一种低质量dna二代测序文库构建方法

文档序号:1350628 发布日期:2020-07-24 浏览:7次 >En<

阅读说明:本技术 一种低质量dna二代测序文库构建方法 (Method for constructing low-quality DNA next-generation sequencing library ) 是由 杨静 杨俊波 林春艳 曾春霞 于 2020-04-30 设计创作,主要内容包括:本发明公开了一种低质量DNA二代测序文库构建方法,该方法先提取低质量样本中的DNA,然后利用高度降解样本中植物性DNA的检测引物对提取的低质量DNA样本进行多重PCR扩增,确定DNA中是否有植物性DNA;对含有植物性DNA的低质量DNA样本进行建库样品质量检测,检测后根据结果进行样品分类处理,最后采用处理后样品进行低质量DNA的二代测序文库构建,本发明方法操作简便、在保证文库质量的同时减少了试剂的用量,降低了实验成本,大大提高了低质量DNA的二代测序成功率。(The invention discloses a method for constructing a low-quality DNA next-generation sequencing library, which comprises the steps of extracting DNA in a low-quality sample, and performing multiple PCR amplification on the extracted low-quality DNA sample by using a detection primer for highly degrading plant DNA in the sample to determine whether the plant DNA exists in the DNA; the method is simple and convenient to operate, reduces the using amount of reagents while ensuring the quality of the library, reduces the experiment cost, and greatly improves the success rate of second-generation sequencing of low-quality DNA.)

一种低质量DNA二代测序文库构建方法

技术领域

本发明属于分子生物学和基因组学实验技术领域,主要涉及一种利用低质量植物样品(蜡叶标本、高度降解植物组织)中的DNA进行二代测序建库的方法。

背景技术

二代测序技术,又称下一代测序技术(Next-Generation Sequencing),可一次并行对几十万到几百万条DNA分子进行序列测定,因此又称为大规模并行测序;目前主流的测序平台主要包括利用焦磷酸测序的Roche/454FLX、边合成边测序的Illuminasequencingsystems(HiSeq系列、Genome Analyzer IIx、MiSeq) 和连接酶测序法的lifetechnologies Sequencing systems(Applied Biosystems SOLID及Ion Torren)。二代测序技术的出现使得可对一个物种的基因组和转录组进行深入、细致、全貌的分析,所以又被称为深度测序(Deep Sequencing)。

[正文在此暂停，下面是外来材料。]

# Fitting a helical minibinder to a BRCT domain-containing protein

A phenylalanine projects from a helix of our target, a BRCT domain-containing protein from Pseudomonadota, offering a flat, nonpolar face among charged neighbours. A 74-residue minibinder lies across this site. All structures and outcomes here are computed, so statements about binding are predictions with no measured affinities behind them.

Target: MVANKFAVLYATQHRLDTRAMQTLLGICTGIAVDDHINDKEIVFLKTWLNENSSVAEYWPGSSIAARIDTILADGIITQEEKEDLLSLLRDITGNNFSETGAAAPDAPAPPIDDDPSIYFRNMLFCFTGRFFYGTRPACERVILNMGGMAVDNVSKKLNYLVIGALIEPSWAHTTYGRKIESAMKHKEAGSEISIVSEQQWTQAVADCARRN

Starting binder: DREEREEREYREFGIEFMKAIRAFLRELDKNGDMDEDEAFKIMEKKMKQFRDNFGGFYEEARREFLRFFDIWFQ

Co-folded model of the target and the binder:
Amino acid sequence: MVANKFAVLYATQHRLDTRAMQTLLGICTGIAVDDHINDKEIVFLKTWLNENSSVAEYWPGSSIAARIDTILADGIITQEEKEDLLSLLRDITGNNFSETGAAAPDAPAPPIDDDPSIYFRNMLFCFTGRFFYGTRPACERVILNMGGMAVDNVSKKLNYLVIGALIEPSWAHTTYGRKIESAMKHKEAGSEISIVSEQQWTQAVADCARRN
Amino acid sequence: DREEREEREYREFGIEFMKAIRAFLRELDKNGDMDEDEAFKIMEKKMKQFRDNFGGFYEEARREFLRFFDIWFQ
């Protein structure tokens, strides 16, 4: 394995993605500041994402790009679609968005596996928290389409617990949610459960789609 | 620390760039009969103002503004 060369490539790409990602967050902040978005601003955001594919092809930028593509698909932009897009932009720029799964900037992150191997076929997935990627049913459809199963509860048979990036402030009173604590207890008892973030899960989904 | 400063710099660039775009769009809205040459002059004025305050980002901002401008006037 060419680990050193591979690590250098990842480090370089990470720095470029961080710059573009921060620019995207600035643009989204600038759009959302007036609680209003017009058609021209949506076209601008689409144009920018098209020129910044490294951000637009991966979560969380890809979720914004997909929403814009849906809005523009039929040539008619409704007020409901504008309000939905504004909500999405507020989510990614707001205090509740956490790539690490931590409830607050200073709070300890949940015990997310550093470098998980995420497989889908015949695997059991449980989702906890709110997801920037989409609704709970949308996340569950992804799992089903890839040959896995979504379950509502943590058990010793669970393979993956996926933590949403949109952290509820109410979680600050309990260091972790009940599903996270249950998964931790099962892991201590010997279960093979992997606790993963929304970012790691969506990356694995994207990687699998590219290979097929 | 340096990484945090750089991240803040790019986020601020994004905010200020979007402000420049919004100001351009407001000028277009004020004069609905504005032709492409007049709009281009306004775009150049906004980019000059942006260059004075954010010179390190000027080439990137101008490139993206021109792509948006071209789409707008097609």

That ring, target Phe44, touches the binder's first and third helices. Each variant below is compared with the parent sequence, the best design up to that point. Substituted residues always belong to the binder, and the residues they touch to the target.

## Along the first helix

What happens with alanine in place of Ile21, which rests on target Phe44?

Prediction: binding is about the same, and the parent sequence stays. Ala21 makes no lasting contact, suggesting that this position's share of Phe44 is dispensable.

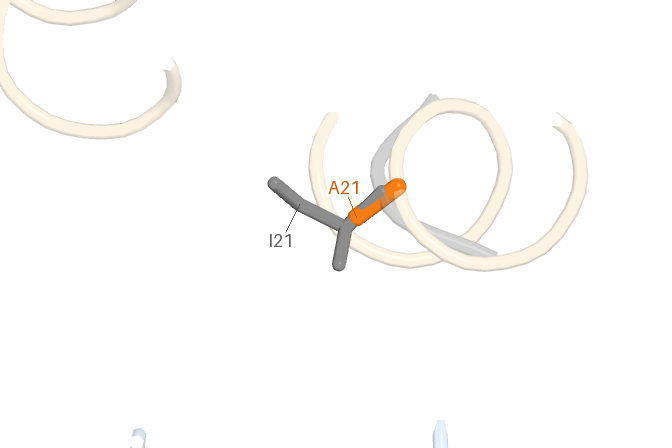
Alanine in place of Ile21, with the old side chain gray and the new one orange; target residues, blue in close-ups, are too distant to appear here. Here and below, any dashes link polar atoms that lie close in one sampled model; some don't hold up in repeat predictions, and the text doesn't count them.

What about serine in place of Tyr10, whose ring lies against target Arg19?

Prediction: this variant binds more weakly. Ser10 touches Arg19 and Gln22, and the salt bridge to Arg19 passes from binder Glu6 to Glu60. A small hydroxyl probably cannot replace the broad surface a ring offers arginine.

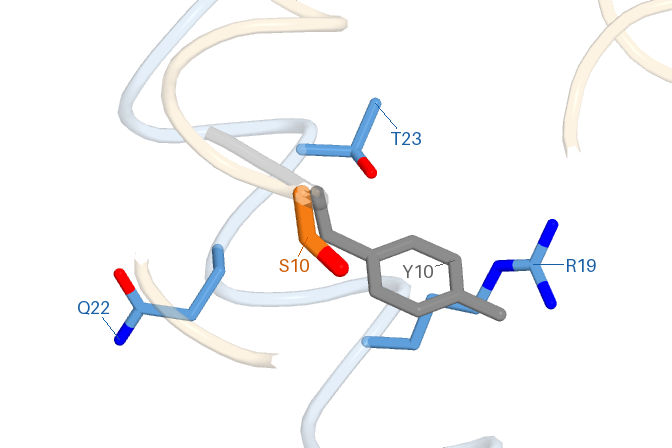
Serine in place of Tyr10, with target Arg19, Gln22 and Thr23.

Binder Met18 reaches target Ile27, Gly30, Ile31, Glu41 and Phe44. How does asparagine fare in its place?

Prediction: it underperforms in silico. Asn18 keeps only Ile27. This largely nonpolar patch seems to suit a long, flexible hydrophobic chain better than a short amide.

较之一代测序技术,二代测序的成本大幅度降低,加之其超高的测序能力使得二代测序技术能够为更多的科研和临床应用服务;即便如此,所有二代测序平台都涉及到自成体系的文库制备过程,而文库制备对DNA的质量有一定要求,通常要求在琼脂糖凝胶电泳中要有可见的明显主带,无降解(或轻微降解),DNA浓度不小于15ng/μL;同时,建库的DNA起始量也有较高要求,通常需要1-0.5μg。这些制约条件影响了二代测序技术在更多研究领域内的发展和应用。在实际的植物研究工作中,往往需要对一些难以获取或者已经无法获取植物材料的物种开展研究,这就只能从馆藏蜡叶标本或者采集时间久远、存储方式不当的植物材料入手;又或者鉴定诸如经炮制的中草药、环境、土壤中的植物样本,甚至是残存的树皮木屑等。这些材料往往因为各种原因造成其提取出来的DNA高度降解、产量极低,不符合二代测序的实验要求,商业公司无法完成测序,科研用户自身也无法利用这类植物材料进行研究。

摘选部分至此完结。